--- Data section Enclosed Below ---

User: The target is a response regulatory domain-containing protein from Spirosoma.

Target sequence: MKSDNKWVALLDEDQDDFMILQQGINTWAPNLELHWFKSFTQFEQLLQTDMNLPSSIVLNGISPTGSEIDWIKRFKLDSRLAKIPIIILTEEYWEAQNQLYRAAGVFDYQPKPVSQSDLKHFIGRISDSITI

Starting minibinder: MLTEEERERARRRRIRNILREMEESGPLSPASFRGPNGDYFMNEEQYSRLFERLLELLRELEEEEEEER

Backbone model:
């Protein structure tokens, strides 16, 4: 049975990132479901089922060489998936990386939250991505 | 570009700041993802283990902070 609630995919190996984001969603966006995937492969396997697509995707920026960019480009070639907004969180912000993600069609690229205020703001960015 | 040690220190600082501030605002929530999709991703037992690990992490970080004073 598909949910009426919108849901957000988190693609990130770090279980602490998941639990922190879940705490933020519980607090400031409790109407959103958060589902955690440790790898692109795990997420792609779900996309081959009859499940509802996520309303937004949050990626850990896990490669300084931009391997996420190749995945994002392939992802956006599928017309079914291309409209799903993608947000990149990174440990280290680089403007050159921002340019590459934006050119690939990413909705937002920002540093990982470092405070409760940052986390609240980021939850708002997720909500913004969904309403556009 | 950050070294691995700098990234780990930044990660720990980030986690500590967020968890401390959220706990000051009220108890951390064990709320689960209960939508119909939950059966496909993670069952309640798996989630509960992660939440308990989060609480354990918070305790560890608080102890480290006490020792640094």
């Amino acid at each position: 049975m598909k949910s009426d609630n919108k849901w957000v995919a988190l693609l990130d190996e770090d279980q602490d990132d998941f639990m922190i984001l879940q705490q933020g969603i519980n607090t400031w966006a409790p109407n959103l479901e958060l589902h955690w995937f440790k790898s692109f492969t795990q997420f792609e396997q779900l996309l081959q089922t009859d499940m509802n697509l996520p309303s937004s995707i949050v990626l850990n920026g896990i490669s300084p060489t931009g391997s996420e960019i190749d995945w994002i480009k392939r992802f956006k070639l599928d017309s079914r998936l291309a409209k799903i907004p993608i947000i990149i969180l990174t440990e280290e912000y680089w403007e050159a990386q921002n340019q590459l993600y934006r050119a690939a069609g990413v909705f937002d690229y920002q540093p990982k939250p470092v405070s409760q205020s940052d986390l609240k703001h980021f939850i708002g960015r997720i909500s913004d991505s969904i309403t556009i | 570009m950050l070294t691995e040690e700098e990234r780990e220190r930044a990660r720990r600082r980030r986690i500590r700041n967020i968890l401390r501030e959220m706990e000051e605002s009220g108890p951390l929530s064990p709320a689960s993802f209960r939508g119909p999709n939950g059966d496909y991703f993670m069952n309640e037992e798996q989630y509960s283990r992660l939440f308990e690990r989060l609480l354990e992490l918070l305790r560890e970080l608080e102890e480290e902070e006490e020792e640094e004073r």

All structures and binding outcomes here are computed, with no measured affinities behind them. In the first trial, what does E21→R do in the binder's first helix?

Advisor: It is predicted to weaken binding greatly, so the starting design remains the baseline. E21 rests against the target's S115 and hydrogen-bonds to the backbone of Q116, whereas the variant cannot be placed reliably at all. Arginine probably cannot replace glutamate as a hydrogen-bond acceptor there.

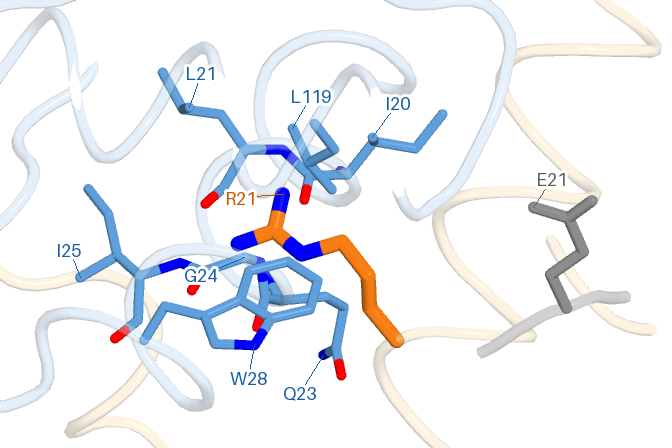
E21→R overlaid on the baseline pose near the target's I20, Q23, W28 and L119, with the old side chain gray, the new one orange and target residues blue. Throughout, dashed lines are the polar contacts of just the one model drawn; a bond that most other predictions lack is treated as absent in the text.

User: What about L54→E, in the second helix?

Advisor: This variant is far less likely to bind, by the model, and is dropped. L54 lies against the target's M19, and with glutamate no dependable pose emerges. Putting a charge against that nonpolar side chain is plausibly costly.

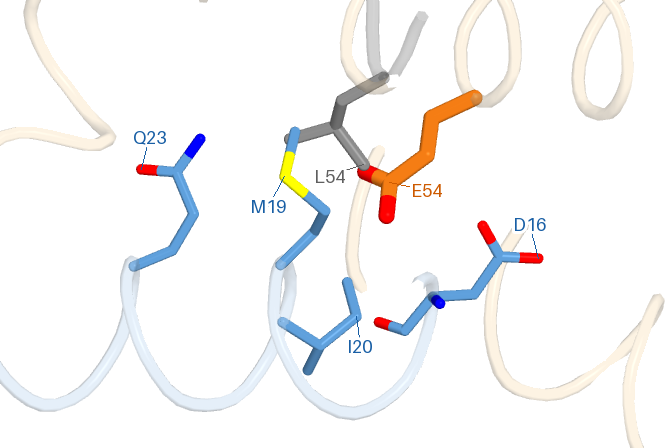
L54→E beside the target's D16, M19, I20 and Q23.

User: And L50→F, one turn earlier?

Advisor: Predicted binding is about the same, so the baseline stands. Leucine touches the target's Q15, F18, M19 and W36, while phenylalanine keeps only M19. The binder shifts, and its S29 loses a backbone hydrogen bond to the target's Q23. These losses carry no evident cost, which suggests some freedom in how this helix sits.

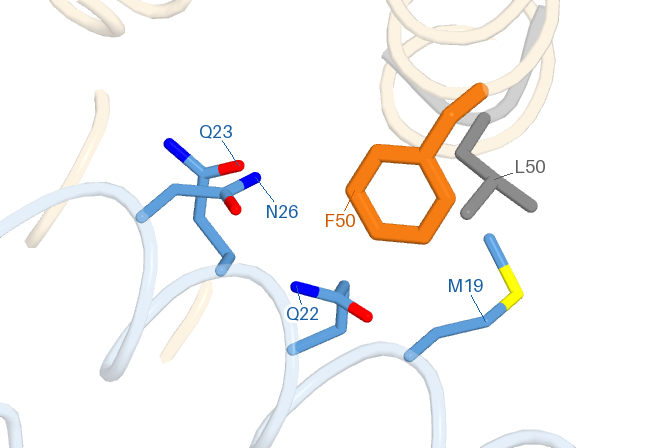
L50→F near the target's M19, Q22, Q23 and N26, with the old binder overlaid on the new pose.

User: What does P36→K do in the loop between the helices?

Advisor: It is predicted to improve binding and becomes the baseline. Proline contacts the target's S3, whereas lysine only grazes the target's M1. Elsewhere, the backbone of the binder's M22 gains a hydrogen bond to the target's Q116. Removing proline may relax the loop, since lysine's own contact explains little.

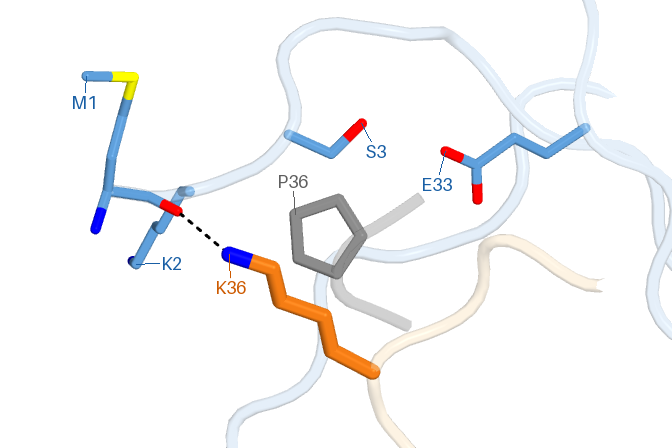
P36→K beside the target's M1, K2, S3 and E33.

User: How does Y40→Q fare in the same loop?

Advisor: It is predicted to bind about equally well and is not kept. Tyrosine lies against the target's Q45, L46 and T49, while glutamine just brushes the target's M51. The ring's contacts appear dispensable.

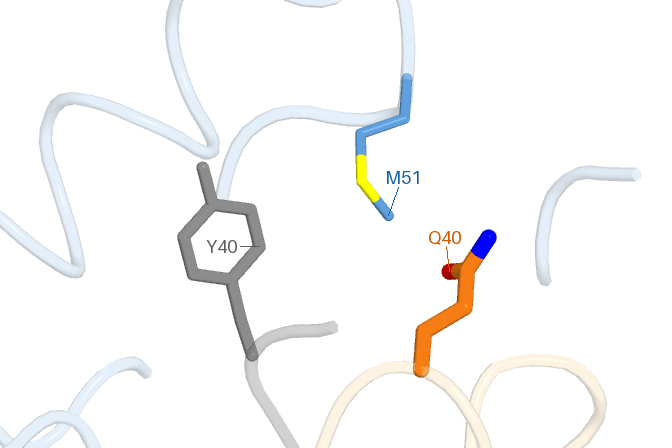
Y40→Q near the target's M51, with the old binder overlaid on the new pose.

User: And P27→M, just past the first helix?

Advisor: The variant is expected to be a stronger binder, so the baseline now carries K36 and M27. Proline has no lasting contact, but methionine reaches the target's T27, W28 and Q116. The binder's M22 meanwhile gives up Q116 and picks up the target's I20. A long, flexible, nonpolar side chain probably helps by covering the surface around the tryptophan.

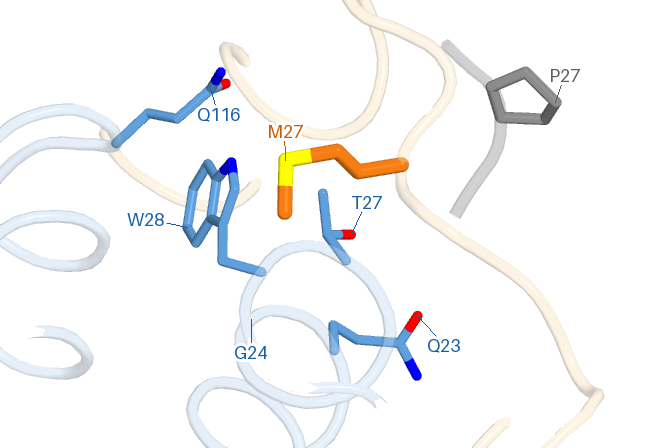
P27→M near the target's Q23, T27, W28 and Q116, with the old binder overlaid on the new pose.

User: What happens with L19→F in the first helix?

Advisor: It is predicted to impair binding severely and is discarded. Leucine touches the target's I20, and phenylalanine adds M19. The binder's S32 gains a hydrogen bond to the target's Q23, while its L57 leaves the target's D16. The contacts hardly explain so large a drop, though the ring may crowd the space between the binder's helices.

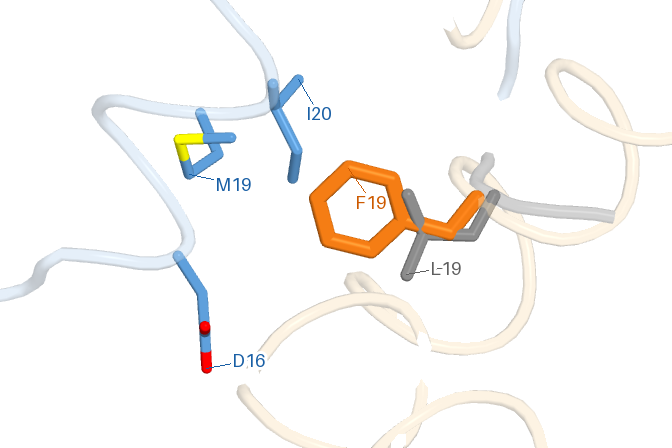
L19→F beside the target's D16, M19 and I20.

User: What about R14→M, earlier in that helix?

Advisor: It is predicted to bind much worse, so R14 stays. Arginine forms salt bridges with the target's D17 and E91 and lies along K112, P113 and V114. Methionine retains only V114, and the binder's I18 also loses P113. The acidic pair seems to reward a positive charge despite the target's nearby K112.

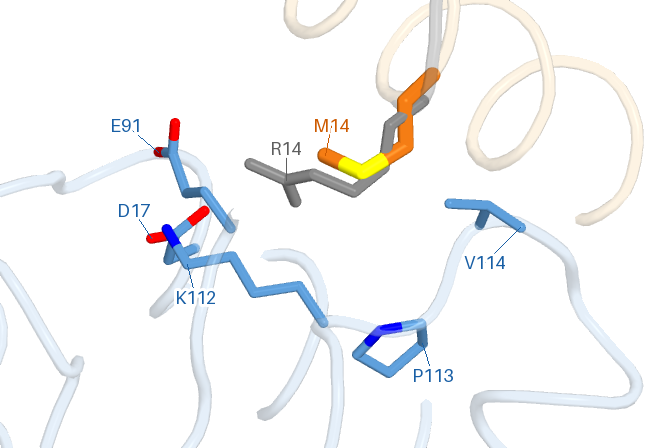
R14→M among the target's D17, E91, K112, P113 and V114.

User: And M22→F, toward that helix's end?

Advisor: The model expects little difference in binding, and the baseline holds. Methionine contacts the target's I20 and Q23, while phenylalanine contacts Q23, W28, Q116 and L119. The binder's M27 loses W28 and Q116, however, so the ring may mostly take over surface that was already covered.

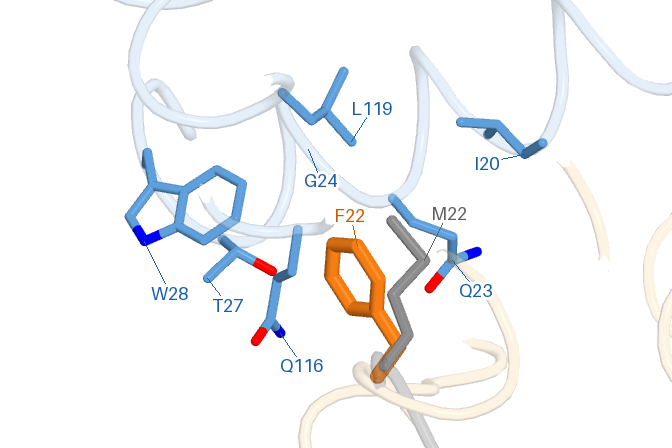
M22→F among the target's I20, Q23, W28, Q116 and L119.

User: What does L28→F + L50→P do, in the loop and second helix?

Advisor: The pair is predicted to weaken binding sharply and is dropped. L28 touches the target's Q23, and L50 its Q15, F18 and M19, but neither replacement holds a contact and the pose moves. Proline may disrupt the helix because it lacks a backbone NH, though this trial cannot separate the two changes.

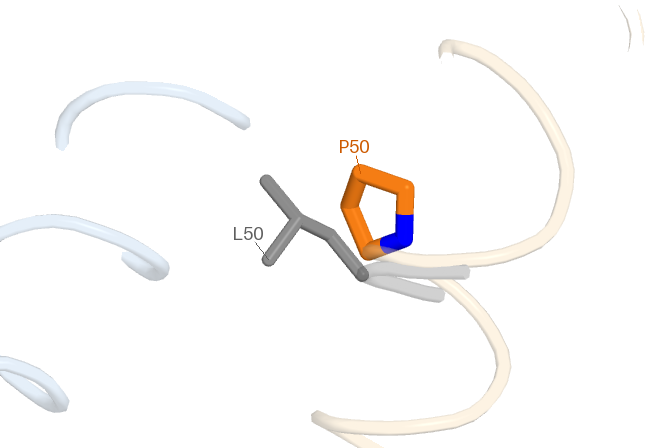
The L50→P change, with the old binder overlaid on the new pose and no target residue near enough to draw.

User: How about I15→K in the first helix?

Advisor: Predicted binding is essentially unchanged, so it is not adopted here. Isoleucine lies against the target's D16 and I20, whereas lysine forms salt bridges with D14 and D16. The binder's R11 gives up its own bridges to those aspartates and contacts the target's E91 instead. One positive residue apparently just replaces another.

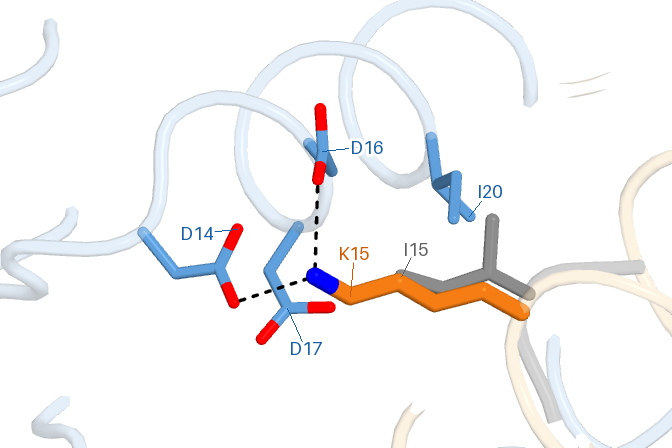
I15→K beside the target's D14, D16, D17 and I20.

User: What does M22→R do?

--- End of Enclosed Data section ---

*Exercise details:* Range to copy from the listing above: the line containing "Y40→Q near the" down to the line containing "User: And M22→F, toward that helix's end?", both included. Reproduce it exactly, minus the pictures, and add nothing.

*Result of the task:*
Y40→Q near the target's M51, with the old binder overlaid on the new pose.

User: And P27→M, just past the first helix?

Advisor: The variant is expected to be a stronger binder, so the baseline now carries K36 and M27. Proline has no lasting contact, but methionine reaches the target's T27, W28 and Q116. The binder's M22 meanwhile gives up Q116 and picks up the target's I20. A long, flexible, nonpolar side chain probably helps by covering the surface around the tryptophan.

P27→M near the target's Q23, T27, W28 and Q116, with the old binder overlaid on the new pose.

User: What happens with L19→F in the first helix?

Advisor: It is predicted to impair binding severely and is discarded. Leucine touches the target's I20, and phenylalanine adds M19. The binder's S32 gains a hydrogen bond to the target's Q23, while its L57 leaves the target's D16. The contacts hardly explain so large a drop, though the ring may crowd the space between the binder's helices.

L19→F beside the target's D16, M19 and I20.

User: What about R14→M, earlier in that helix?

Advisor: It is predicted to bind much worse, so R14 stays. Arginine forms salt bridges with the target's D17 and E91 and lies along K112, P113 and V114. Methionine retains only V114, and the binder's I18 also loses P113. The acidic pair seems to reward a positive charge despite the target's nearby K112.

R14→M among the target's D17, E91, K112, P113 and V114.

User: And M22→F, toward that helix's end?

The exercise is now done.